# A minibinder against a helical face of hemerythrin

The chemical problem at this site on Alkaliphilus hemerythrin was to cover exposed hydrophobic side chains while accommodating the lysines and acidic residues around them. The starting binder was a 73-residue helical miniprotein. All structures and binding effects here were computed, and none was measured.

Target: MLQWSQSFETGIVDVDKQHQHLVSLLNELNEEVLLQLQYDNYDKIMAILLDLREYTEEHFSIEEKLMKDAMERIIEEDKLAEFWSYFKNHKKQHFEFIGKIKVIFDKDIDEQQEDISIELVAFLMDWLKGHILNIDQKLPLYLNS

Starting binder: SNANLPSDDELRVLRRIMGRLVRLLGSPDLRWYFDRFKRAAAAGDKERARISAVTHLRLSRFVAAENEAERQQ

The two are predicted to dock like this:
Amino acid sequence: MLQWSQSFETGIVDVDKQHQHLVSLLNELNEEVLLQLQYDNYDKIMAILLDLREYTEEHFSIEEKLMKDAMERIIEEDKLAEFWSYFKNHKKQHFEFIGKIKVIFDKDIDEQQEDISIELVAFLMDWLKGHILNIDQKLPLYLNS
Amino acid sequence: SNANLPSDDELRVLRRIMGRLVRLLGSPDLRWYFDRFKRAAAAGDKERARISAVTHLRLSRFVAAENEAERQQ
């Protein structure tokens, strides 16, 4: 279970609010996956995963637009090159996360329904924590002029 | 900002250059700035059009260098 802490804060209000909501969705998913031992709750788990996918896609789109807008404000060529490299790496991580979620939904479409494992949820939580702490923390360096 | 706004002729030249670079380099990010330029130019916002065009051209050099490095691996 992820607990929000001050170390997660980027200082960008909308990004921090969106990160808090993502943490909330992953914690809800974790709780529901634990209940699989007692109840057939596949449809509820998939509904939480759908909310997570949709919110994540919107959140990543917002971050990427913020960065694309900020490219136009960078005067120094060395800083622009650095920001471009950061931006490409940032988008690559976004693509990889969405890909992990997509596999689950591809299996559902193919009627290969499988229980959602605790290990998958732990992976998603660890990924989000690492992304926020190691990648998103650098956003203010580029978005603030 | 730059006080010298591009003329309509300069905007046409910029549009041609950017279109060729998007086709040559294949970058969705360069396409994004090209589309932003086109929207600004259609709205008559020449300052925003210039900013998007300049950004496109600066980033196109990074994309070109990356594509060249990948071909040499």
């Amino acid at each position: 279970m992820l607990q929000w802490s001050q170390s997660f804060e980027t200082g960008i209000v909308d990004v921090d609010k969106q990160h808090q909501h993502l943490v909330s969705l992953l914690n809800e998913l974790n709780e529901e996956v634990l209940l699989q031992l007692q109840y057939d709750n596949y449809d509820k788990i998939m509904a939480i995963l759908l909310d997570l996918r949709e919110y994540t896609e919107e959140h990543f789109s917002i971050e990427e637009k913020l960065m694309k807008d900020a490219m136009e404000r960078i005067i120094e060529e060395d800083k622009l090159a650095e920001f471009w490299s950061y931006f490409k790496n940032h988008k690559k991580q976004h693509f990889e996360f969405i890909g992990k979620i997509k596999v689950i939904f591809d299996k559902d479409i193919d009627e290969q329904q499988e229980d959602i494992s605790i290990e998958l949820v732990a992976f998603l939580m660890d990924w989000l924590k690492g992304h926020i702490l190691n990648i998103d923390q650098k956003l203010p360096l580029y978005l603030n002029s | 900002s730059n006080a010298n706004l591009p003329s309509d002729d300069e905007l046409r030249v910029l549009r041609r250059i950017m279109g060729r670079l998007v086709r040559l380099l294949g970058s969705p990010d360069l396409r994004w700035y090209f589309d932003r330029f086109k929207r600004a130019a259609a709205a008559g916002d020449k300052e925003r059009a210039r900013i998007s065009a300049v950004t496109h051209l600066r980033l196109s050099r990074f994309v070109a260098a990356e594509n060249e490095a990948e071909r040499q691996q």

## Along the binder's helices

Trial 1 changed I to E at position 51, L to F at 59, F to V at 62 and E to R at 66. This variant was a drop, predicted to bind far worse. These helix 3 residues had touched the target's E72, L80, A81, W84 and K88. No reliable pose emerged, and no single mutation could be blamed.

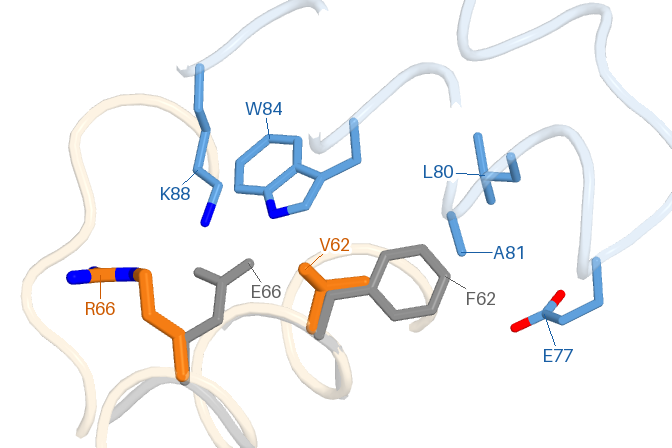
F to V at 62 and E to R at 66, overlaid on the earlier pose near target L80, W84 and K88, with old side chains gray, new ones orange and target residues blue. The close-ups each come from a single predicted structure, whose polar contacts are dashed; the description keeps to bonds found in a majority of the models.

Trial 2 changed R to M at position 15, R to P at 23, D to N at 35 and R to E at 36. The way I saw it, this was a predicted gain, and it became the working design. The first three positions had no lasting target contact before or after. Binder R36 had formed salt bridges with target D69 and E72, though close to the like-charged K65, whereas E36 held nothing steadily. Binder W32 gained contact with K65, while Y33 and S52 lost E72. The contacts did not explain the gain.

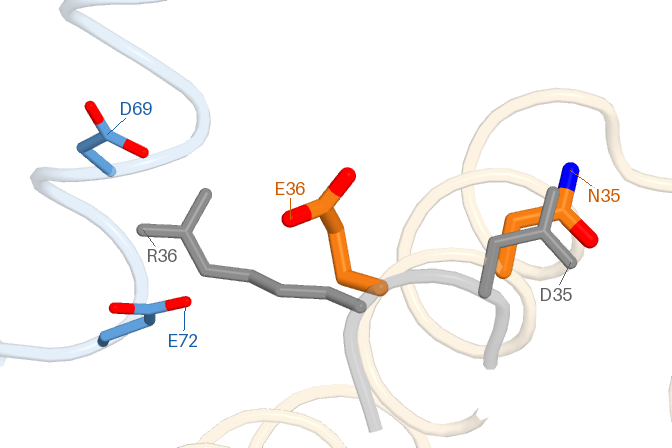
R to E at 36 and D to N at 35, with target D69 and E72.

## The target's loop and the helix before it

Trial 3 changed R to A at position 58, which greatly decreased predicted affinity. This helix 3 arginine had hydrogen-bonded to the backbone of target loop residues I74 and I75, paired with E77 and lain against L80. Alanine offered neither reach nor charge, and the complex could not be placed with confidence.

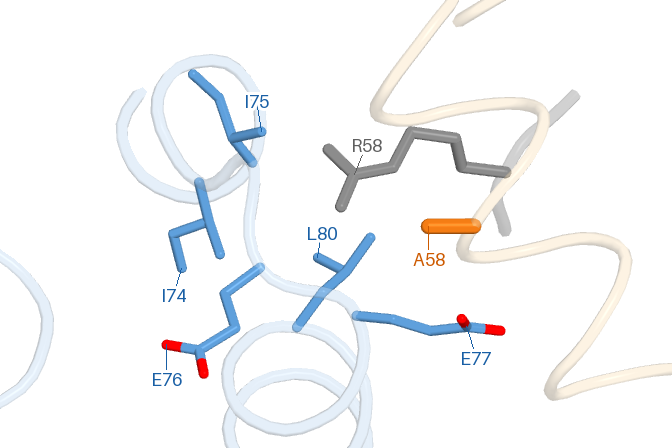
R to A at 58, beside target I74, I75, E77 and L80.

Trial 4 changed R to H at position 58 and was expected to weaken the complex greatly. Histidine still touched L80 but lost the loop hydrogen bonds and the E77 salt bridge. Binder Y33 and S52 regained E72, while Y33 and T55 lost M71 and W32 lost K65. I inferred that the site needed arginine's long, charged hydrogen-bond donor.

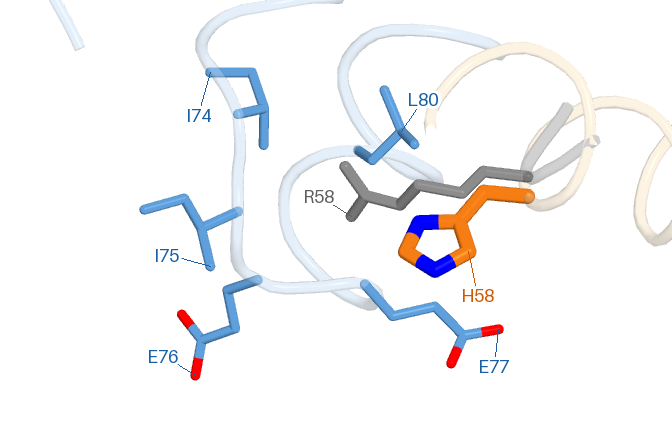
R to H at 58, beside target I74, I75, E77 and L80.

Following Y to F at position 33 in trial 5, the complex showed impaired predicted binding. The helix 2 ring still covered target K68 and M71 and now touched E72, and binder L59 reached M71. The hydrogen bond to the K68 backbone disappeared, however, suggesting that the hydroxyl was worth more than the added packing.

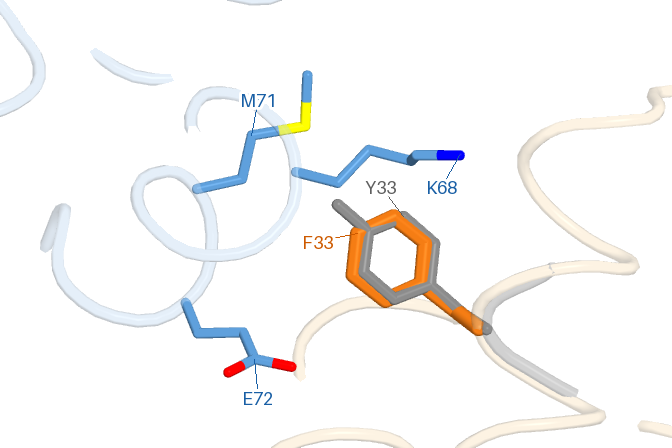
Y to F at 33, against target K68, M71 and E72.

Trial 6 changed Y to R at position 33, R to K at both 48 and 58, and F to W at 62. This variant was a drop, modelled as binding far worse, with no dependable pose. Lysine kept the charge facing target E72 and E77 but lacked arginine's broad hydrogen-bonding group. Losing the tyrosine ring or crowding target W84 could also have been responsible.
◇ ◇ ◇ ◇ ◇ ◇ ◇
Your goal: Set every record down exactly, omitting pictures.

The answer:
# A minibinder against a helical face of hemerythrin

The chemical problem at this site on Alkaliphilus hemerythrin was to cover exposed hydrophobic side chains while accommodating the lysines and acidic residues around them. The starting binder was a 73-residue helical miniprotein. All structures and binding effects here were computed, and none was measured.

Target: MLQWSQSFETGIVDVDKQHQHLVSLLNELNEEVLLQLQYDNYDKIMAILLDLREYTEEHFSIEEKLMKDAMERIIEEDKLAEFWSYFKNHKKQHFEFIGKIKVIFDKDIDEQQEDISIELVAFLMDWLKGHILNIDQKLPLYLNS

Starting binder: SNANLPSDDELRVLRRIMGRLVRLLGSPDLRWYFDRFKRAAAAGDKERARISAVTHLRLSRFVAAENEAERQQ

The two are predicted to dock like this:
Amino acid sequence: MLQWSQSFETGIVDVDKQHQHLVSLLNELNEEVLLQLQYDNYDKIMAILLDLREYTEEHFSIEEKLMKDAMERIIEEDKLAEFWSYFKNHKKQHFEFIGKIKVIFDKDIDEQQEDISIELVAFLMDWLKGHILNIDQKLPLYLNS
Amino acid sequence: SNANLPSDDELRVLRRIMGRLVRLLGSPDLRWYFDRFKRAAAAGDKERARISAVTHLRLSRFVAAENEAERQQ
């Protein structure tokens, strides 16, 4: 279970609010996956995963637009090159996360329904924590002029 | 900002250059700035059009260098 802490804060209000909501969705998913031992709750788990996918896609789109807008404000060529490299790496991580979620939904479409494992949820939580702490923390360096 | 706004002729030249670079380099990010330029130019916002065009051209050099490095691996 992820607990929000001050170390997660980027200082960008909308990004921090969106990160808090993502943490909330992953914690809800974790709780529901634990209940699989007692109840057939596949449809509820998939509904939480759908909310997570949709919110994540919107959140990543917002971050990427913020960065694309900020490219136009960078005067120094060395800083622009650095920001471009950061931006490409940032988008690559976004693509990889969405890909992990997509596999689950591809299996559902193919009627290969499988229980959602605790290990998958732990992976998603660890990924989000690492992304926020190691990648998103650098956003203010580029978005603030 | 730059006080010298591009003329309509300069905007046409910029549009041609950017279109060729998007086709040559294949970058969705360069396409994004090209589309932003086109929207600004259609709205008559020449300052925003210039900013998007300049950004496109600066980033196109990074994309070109990356594509060249990948071909040499």
């Amino acid at each position: 279970m992820l607990q929000w802490s001050q170390s997660f804060e980027t200082g960008i209000v909308d990004v921090d609010k969106q990160h808090q909501h993502l943490v909330s969705l992953l914690n809800e998913l974790n709780e529901e996956v634990l209940l699989q031992l007692q109840y057939d709750n596949y449809d509820k788990i998939m509904a939480i995963l759908l909310d997570l996918r949709e919110y994540t896609e919107e959140h990543f789109s917002i971050e990427e637009k913020l960065m694309k807008d900020a490219m136009e404000r960078i005067i120094e060529e060395d800083k622009l090159a650095e920001f471009w490299s950061y931006f490409k790496n940032h988008k690559k991580q976004h693509f990889e996360f969405i890909g992990k979620i997509k596999v689950i939904f591809d299996k559902d479409i193919d009627e290969q329904q499988e229980d959602i494992s605790i290990e998958l949820v732990a992976f998603l939580m660890d990924w989000l924590k690492g992304h926020i702490l190691n990648i998103d923390q650098k956003l203010p360096l580029y978005l603030n002029s | 900002s730059n006080a010298n706004l591009p003329s309509d002729d300069e905007l046409r030249v910029l549009r041609r250059i950017m279109g060729r670079l998007v086709r040559l380099l294949g970058s969705p990010d360069l396409r994004w700035y090209f589309d932003r330029f086109k929207r600004a130019a259609a709205a008559g916002d020449k300052e925003r059009a210039r900013i998007s065009a300049v950004t496109h051209l600066r980033l196109s050099r990074f994309v070109a260098a990356e594509n060249e490095a990948e071909r040499q691996q």

## Along the binder's helices

Trial 1 changed I to E at position 51, L to F at 59, F to V at 62 and E to R at 66. This variant was a drop, predicted to bind far worse. These helix 3 residues had touched the target's E72, L80, A81, W84 and K88. No reliable pose emerged, and no single mutation could be blamed.

F to V at 62 and E to R at 66, overlaid on the earlier pose near target L80, W84 and K88, with old side chains gray, new ones orange and target residues blue. The close-ups each come from a single predicted structure, whose polar contacts are dashed; the description keeps to bonds found in a majority of the models.

Trial 2 changed R to M at position 15, R to P at 23, D to N at 35 and R to E at 36. The way I saw it, this was a predicted gain, and it became the working design. The first three positions had no lasting target contact before or after. Binder R36 had formed salt bridges with target D69 and E72, though close to the like-charged K65, whereas E36 held nothing steadily. Binder W32 gained contact with K65, while Y33 and S52 lost E72. The contacts did not explain the gain.

R to E at 36 and D to N at 35, with target D69 and E72.

## The target's loop and the helix before it

Trial 3 changed R to A at position 58, which greatly decreased predicted affinity. This helix 3 arginine had hydrogen-bonded to the backbone of target loop residues I74 and I75, paired with E77 and lain against L80. Alanine offered neither reach nor charge, and the complex could not be placed with confidence.

R to A at 58, beside target I74, I75, E77 and L80.

Trial 4 changed R to H at position 58 and was expected to weaken the complex greatly. Histidine still touched L80 but lost the loop hydrogen bonds and the E77 salt bridge. Binder Y33 and S52 regained E72, while Y33 and T55 lost M71 and W32 lost K65. I inferred that the site needed arginine's long, charged hydrogen-bond donor.

R to H at 58, beside target I74, I75, E77 and L80.

Following Y to F at position 33 in trial 5, the complex showed impaired predicted binding. The helix 2 ring still covered target K68 and M71 and now touched E72, and binder L59 reached M71. The hydrogen bond to the K68 backbone disappeared, however, suggesting that the hydroxyl was worth more than the added packing.

Y to F at 33, against target K68, M71 and E72.

Trial 6 changed Y to R at position 33, R to K at both 48 and 58, and F to W at 62. This variant was a drop, modelled as binding far worse, with no dependable pose. Lysine kept the charge facing target E72 and E77 but lacked arginine's broad hydrogen-bonding group. Losing the tyrosine ring or crowding target W84 could also have been responsible.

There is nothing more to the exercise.